## Exercise aim
No pictures go into the copy. Write out exactly the lines below from the one containing "Student: Do Y33F, Y53A" through the one containing "Tutor: Far worse, as".

[Items listed in a dataset]
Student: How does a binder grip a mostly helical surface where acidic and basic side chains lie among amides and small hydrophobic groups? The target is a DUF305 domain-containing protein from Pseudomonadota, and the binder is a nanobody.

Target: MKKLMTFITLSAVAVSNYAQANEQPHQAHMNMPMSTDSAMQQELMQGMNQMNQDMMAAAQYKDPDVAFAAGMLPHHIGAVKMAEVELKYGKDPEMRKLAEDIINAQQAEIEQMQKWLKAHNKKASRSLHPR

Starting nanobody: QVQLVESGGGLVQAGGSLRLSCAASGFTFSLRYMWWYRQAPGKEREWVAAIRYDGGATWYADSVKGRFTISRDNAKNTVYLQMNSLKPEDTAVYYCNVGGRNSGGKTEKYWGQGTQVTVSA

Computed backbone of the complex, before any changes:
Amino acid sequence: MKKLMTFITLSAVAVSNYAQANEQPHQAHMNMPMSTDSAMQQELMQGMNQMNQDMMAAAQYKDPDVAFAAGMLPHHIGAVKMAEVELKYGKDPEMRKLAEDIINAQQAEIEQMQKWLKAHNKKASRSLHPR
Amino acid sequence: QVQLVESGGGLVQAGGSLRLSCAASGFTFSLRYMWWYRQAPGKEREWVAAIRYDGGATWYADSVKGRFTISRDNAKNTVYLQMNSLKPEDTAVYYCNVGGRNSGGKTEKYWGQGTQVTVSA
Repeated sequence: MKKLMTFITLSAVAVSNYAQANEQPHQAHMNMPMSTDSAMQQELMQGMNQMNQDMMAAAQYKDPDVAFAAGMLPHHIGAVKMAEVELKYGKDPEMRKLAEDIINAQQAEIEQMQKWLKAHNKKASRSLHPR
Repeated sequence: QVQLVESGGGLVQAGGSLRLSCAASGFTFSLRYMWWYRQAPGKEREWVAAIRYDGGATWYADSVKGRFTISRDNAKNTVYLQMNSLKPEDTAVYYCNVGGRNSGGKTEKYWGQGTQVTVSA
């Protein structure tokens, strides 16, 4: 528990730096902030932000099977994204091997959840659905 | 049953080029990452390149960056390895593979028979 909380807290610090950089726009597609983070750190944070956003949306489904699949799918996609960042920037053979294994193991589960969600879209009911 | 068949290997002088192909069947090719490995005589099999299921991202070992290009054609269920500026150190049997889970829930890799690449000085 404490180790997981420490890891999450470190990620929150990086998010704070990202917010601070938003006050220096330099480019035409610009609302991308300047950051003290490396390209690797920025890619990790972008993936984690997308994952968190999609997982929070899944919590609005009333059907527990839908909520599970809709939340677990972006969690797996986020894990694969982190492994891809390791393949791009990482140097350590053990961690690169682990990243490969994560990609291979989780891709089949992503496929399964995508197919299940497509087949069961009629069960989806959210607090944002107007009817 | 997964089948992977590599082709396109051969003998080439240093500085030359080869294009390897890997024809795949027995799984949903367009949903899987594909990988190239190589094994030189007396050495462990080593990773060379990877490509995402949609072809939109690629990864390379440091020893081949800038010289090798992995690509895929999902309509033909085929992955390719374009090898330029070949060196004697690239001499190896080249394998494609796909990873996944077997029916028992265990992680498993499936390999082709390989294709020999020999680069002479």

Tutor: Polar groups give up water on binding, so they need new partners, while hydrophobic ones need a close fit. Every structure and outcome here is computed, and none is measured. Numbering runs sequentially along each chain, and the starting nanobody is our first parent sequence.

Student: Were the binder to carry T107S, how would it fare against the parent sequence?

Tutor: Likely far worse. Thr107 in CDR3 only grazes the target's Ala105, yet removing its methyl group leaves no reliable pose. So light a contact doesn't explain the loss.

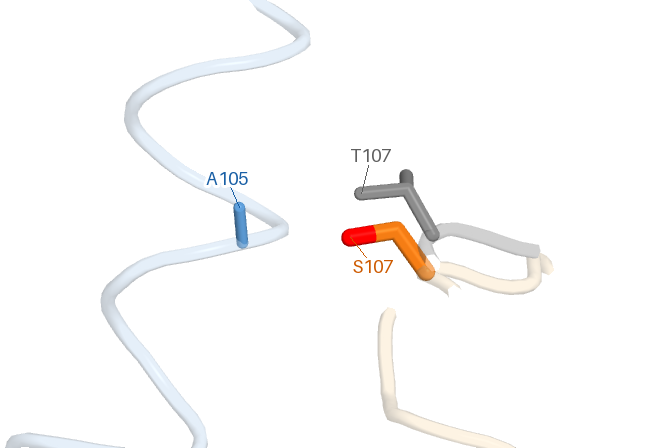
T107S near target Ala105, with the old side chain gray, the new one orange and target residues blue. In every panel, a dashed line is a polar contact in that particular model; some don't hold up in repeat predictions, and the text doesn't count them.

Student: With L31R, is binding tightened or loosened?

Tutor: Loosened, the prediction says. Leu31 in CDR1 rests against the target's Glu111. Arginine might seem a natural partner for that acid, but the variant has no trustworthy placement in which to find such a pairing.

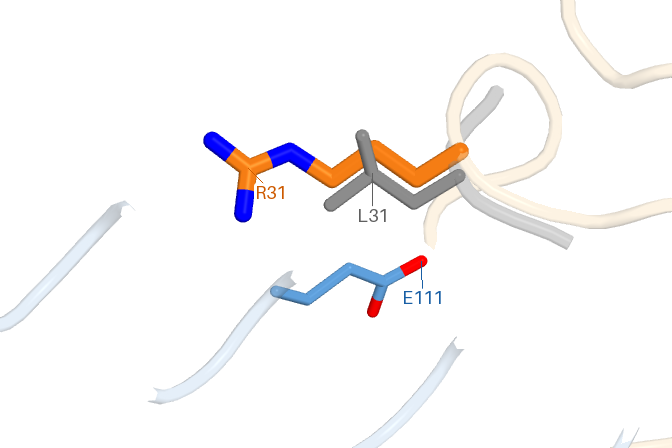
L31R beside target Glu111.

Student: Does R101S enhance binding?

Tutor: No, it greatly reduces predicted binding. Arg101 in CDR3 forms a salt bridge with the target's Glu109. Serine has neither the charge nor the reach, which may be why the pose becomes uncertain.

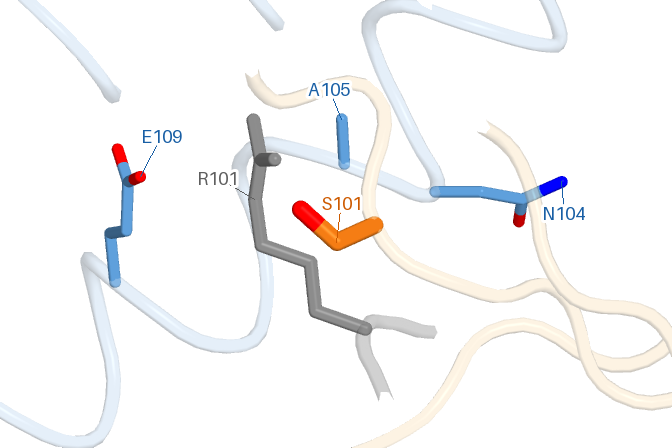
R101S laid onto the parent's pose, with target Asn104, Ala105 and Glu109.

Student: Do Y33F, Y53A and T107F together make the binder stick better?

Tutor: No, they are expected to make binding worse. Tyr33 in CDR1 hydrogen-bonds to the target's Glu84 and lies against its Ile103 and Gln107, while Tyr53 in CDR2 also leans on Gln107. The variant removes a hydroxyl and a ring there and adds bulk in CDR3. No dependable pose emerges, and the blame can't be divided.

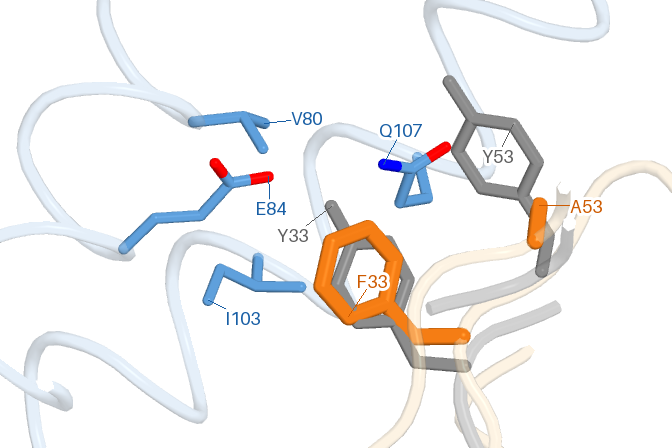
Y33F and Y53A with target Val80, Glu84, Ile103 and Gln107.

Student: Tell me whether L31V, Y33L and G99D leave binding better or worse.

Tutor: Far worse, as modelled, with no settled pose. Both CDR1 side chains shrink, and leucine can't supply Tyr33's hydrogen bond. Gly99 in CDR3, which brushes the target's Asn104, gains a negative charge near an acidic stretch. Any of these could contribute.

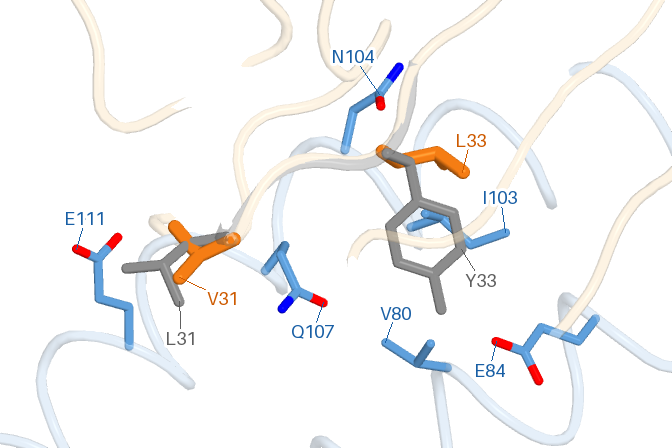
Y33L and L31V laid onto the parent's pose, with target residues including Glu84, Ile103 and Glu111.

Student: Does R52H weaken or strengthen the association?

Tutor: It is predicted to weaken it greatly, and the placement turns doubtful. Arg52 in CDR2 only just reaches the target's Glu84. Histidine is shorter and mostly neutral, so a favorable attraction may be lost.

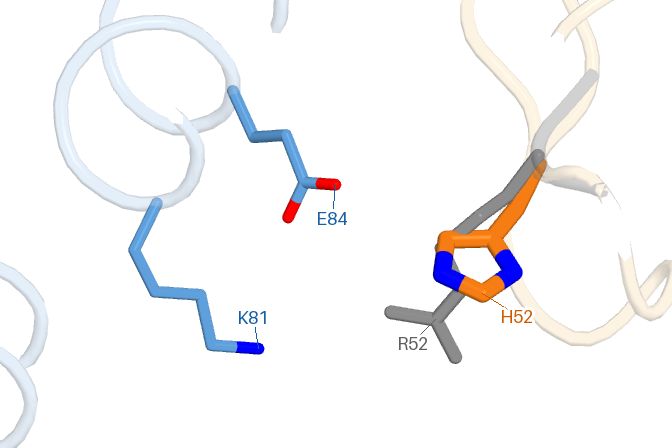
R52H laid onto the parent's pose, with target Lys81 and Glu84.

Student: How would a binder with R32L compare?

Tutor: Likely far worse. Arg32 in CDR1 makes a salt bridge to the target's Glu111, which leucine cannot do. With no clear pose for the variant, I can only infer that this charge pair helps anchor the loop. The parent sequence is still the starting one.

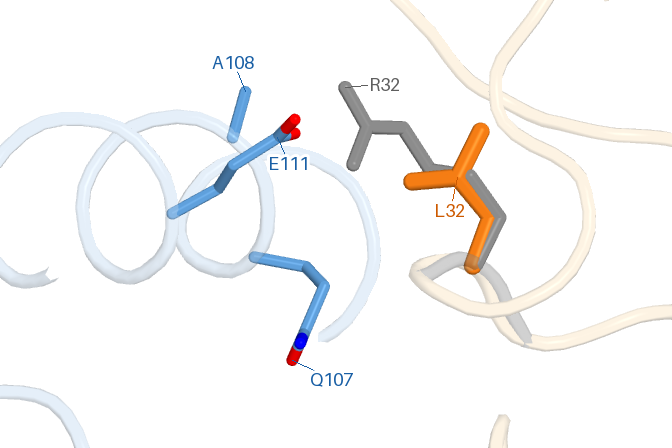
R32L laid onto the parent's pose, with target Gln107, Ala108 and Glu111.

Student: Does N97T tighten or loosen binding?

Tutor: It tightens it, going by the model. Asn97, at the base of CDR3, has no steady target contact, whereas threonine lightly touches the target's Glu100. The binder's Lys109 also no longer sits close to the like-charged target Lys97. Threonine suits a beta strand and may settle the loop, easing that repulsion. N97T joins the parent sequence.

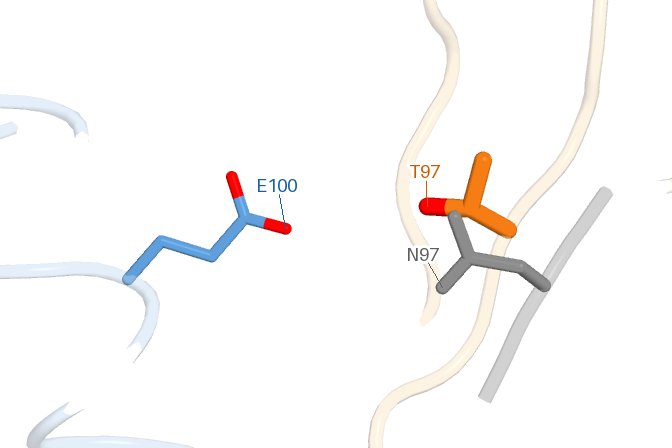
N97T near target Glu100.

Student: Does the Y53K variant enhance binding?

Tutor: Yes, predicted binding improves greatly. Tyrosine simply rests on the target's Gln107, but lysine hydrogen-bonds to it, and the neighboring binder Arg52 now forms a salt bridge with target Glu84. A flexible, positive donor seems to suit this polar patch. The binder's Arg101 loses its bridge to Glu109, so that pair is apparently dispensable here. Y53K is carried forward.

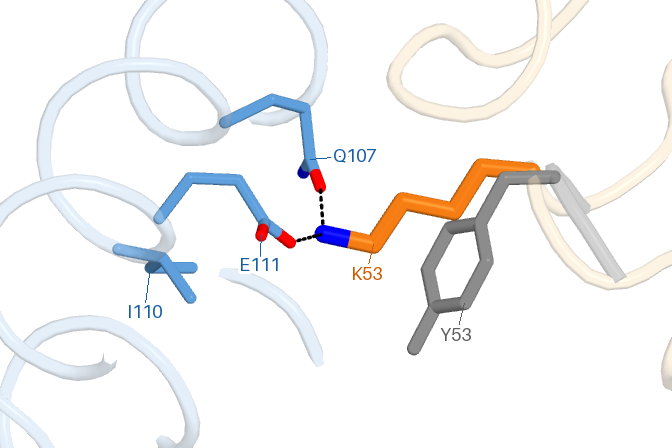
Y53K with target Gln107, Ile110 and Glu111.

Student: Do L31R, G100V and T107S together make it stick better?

## Answer box
Student: Do Y33F, Y53A and T107F together make the binder stick better?

Tutor: No, they are expected to make binding worse. Tyr33 in CDR1 hydrogen-bonds to the target's Glu84 and lies against its Ile103 and Gln107, while Tyr53 in CDR2 also leans on Gln107. The variant removes a hydroxyl and a ring there and adds bulk in CDR3. No dependable pose emerges, and the blame can't be divided.

Y33F and Y53A with target Val80, Glu84, Ile103 and Gln107.

Student: Tell me whether L31V, Y33L and G99D leave binding better or worse.

Tutor: Far worse, as modelled, with no settled pose. Both CDR1 side chains shrink, and leucine can't supply Tyr33's hydrogen bond. Gly99 in CDR3, which brushes the target's Asn104, gains a negative charge near an acidic stretch. Any of these could contribute.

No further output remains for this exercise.